Segment Start: STORED DATA
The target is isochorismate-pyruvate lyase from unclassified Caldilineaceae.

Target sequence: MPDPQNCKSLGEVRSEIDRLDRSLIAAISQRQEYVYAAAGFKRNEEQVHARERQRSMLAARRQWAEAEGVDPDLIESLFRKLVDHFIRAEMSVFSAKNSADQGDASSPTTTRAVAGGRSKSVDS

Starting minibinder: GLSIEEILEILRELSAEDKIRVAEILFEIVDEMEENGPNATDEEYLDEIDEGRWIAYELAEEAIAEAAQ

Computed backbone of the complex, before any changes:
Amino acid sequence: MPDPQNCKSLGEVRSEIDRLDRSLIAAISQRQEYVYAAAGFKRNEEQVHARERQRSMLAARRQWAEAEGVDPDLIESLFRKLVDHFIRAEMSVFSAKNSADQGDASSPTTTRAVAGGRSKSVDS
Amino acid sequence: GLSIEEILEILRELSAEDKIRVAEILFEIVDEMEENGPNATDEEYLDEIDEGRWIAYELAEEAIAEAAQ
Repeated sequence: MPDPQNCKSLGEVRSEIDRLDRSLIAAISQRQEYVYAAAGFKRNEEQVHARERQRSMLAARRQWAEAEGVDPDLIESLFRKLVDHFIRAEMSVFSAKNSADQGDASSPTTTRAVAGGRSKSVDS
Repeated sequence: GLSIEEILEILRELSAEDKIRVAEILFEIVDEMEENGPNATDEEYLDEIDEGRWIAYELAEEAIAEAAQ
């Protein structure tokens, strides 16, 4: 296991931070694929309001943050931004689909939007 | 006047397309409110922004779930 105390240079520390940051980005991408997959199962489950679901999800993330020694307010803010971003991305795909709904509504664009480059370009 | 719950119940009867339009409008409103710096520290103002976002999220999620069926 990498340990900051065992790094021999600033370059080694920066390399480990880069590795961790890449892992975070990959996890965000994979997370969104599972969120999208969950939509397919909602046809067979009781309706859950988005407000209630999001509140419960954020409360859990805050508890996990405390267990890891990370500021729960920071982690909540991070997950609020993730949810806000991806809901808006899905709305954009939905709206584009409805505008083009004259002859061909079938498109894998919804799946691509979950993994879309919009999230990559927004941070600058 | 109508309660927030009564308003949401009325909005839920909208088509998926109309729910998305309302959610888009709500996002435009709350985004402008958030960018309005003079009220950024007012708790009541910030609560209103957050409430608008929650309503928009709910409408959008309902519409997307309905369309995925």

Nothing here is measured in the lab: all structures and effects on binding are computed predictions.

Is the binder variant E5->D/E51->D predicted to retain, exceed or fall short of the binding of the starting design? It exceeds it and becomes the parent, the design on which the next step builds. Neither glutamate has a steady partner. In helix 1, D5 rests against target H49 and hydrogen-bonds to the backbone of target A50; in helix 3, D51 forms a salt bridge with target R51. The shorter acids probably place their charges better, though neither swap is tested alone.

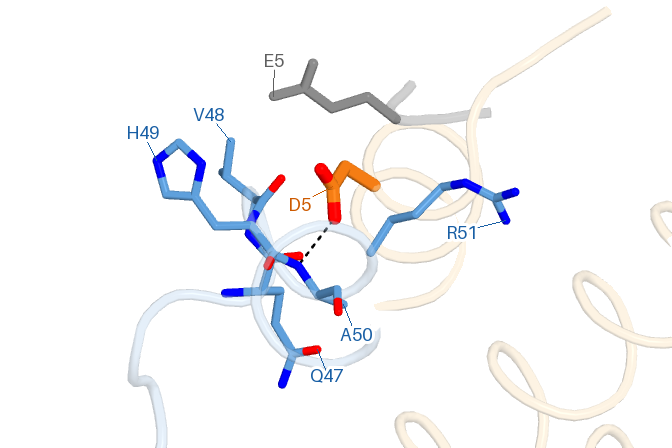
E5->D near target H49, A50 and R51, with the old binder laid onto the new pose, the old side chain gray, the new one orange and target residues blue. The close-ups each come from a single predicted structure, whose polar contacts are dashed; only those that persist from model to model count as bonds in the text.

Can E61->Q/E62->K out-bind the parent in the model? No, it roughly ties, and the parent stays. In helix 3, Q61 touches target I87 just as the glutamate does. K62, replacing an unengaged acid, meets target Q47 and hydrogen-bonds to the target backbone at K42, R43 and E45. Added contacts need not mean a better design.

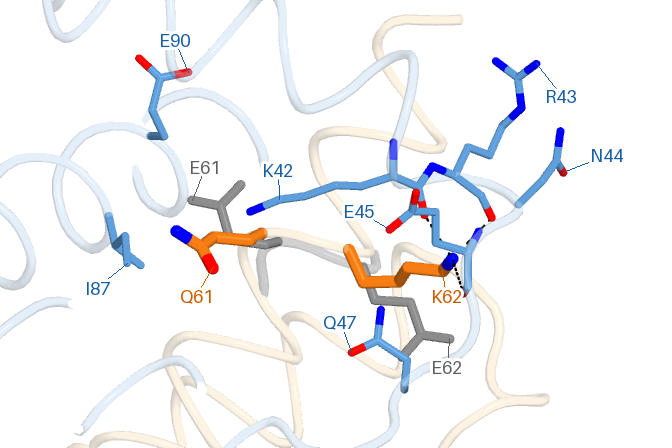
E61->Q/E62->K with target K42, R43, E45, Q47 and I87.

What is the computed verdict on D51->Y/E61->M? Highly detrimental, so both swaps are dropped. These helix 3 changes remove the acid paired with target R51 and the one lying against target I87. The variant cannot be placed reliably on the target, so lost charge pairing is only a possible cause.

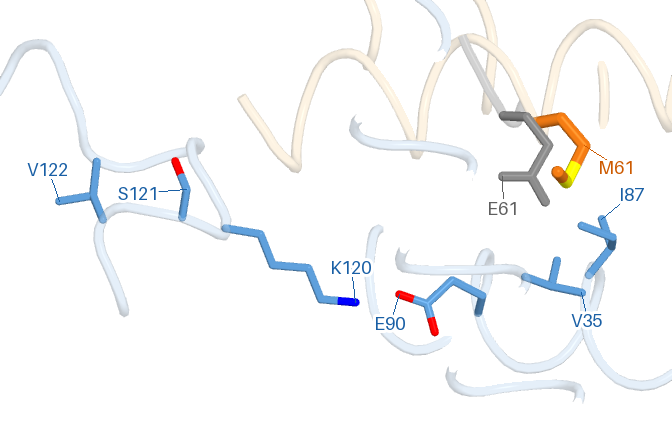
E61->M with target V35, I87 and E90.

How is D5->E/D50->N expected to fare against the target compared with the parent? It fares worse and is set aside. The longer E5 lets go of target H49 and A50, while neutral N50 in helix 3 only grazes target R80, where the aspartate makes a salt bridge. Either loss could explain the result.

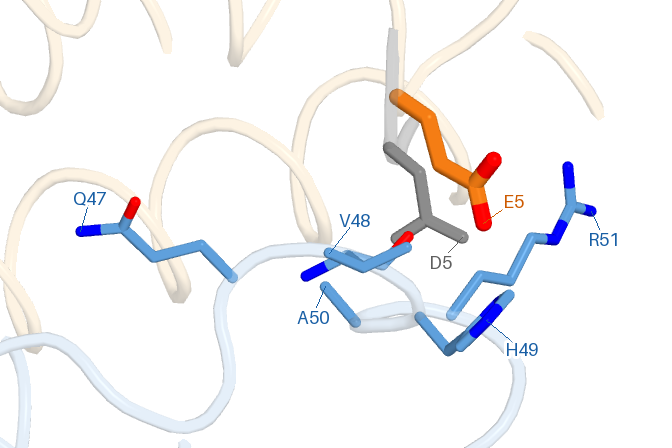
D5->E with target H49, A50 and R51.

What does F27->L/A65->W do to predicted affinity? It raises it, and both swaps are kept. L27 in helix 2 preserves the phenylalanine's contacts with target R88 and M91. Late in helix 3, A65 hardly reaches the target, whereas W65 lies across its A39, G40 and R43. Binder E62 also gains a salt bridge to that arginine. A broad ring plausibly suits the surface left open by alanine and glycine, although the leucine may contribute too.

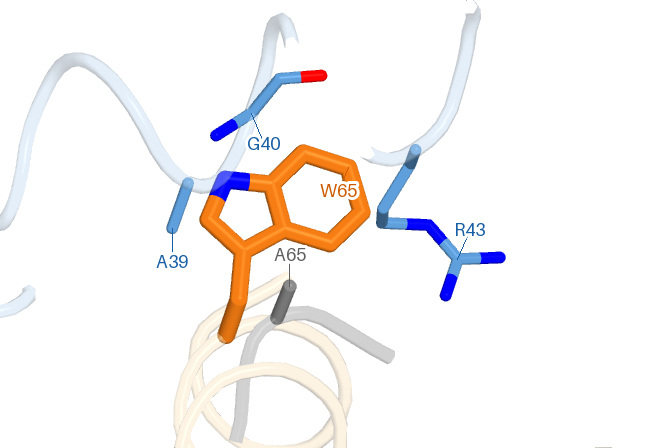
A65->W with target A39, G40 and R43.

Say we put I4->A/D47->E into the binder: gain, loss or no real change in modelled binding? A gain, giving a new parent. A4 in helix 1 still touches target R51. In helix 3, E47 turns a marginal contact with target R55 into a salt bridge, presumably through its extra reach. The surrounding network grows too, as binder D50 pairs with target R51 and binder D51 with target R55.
Segment End: STORED DATA
> _REQUIRED WORK_
Only a number is expected: the count of lines in the data that contain the word "Amino".

> _EXERCISE RESULT_
2